====== Source records ======

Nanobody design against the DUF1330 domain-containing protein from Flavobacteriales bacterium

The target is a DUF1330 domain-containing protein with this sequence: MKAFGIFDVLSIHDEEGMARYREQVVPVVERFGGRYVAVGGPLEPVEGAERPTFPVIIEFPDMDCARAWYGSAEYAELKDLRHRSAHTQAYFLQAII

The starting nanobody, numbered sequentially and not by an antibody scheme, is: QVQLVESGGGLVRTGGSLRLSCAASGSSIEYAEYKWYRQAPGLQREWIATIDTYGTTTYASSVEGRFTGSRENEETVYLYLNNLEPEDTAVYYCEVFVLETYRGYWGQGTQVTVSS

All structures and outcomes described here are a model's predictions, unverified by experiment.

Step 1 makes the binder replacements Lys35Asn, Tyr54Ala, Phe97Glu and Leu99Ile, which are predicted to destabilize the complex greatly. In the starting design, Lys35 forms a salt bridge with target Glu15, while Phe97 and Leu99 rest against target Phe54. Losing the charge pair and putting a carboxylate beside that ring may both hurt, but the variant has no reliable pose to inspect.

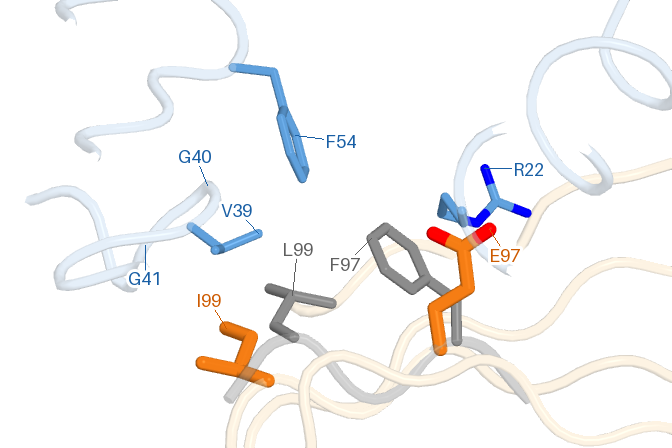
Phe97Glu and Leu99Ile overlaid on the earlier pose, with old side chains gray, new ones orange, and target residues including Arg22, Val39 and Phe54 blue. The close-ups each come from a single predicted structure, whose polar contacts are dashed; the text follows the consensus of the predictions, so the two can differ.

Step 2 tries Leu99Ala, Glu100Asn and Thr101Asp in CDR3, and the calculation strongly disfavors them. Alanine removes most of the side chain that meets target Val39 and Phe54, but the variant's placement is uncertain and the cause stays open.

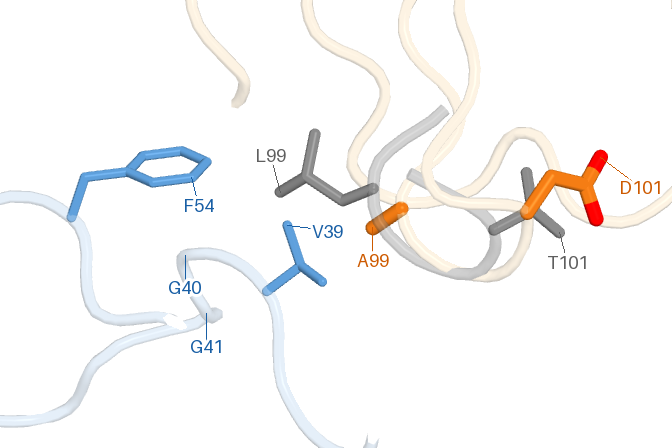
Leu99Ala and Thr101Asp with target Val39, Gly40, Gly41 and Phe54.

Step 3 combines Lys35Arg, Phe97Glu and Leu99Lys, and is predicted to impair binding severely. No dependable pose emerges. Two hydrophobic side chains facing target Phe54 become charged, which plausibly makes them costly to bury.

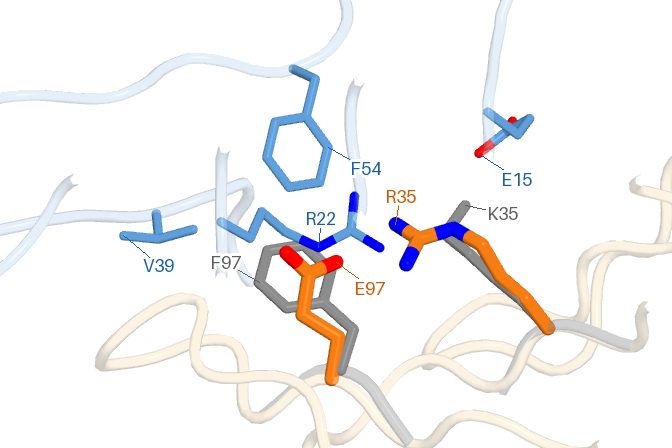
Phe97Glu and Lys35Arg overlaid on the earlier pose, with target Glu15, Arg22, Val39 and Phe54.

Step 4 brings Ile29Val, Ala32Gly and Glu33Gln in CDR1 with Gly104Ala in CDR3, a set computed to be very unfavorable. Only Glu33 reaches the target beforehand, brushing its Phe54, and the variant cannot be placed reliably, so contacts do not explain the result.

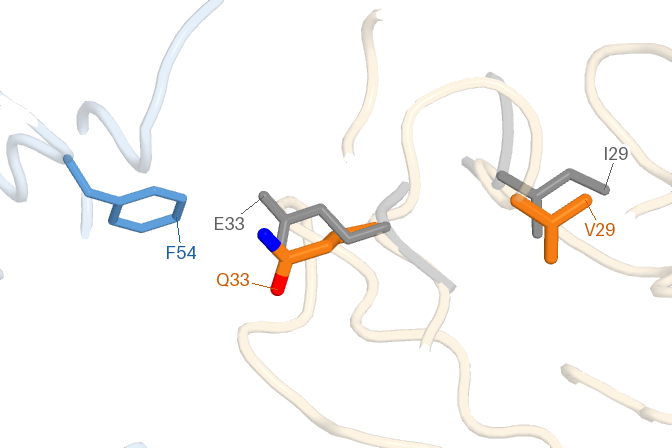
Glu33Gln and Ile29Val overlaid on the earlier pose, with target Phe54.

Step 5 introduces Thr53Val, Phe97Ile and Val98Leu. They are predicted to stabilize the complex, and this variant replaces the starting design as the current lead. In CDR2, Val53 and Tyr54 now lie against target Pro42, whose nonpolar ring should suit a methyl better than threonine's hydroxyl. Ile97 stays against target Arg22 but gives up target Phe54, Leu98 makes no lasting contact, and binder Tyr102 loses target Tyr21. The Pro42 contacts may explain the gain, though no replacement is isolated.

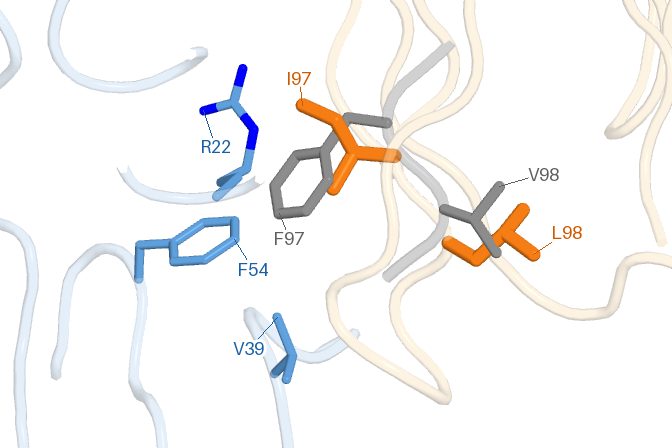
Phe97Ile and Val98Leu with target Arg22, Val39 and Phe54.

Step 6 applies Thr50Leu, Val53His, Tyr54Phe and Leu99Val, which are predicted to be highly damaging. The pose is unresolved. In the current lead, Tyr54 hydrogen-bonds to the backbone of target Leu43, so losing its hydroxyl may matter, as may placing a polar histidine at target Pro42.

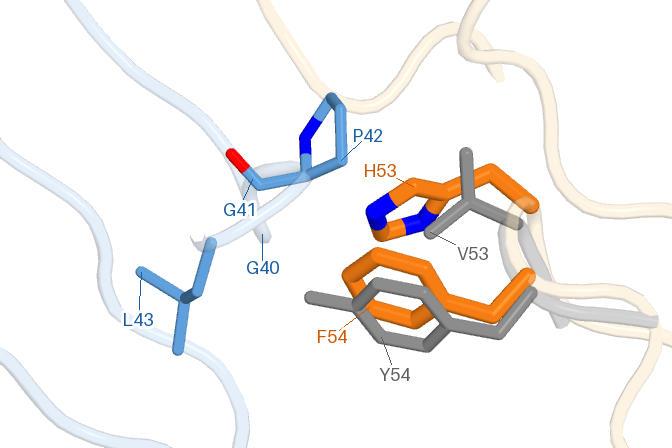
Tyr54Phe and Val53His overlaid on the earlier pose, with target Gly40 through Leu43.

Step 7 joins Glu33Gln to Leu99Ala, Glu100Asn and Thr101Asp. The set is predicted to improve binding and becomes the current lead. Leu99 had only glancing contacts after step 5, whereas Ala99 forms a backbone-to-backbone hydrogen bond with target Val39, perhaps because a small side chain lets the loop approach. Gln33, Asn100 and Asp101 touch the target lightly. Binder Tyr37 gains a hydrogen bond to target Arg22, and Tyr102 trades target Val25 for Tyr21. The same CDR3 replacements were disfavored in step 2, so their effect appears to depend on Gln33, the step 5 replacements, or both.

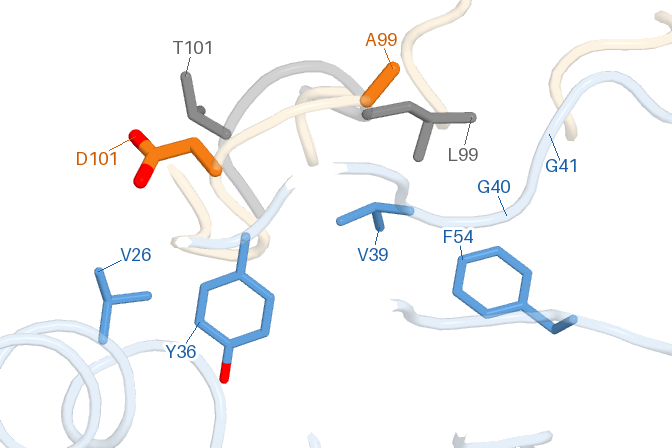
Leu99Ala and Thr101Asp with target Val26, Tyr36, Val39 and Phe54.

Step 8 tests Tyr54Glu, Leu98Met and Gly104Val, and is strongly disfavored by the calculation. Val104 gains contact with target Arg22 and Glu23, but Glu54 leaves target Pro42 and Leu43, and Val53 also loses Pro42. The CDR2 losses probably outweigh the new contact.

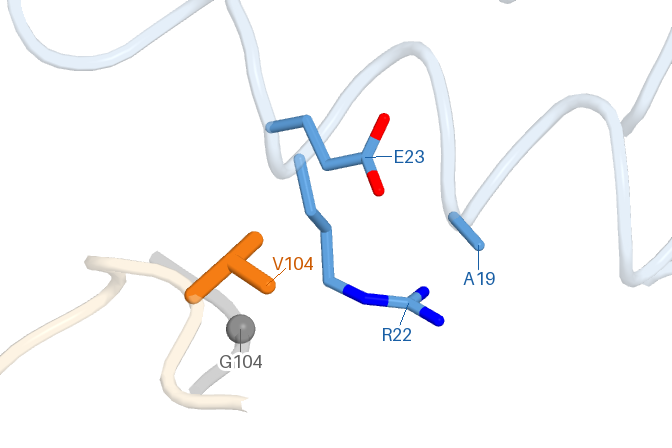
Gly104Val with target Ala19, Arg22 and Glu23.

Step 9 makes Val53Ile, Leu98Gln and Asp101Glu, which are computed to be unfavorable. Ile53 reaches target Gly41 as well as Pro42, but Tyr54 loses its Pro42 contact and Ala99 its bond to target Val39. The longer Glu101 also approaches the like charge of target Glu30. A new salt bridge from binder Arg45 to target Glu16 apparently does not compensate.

======

Exercise goal: Print an exact copy of the lines above, from the one containing "Step 4 brings" through the one containing "Glu33Gln and Ile29Val", and leave out the pictures.

Exercise solution:
Step 4 brings Ile29Val, Ala32Gly and Glu33Gln in CDR1 with Gly104Ala in CDR3, a set computed to be very unfavorable. Only Glu33 reaches the target beforehand, brushing its Phe54, and the variant cannot be placed reliably, so contacts do not explain the result.

Glu33Gln and Ile29Val overlaid on the earlier pose, with target Phe54.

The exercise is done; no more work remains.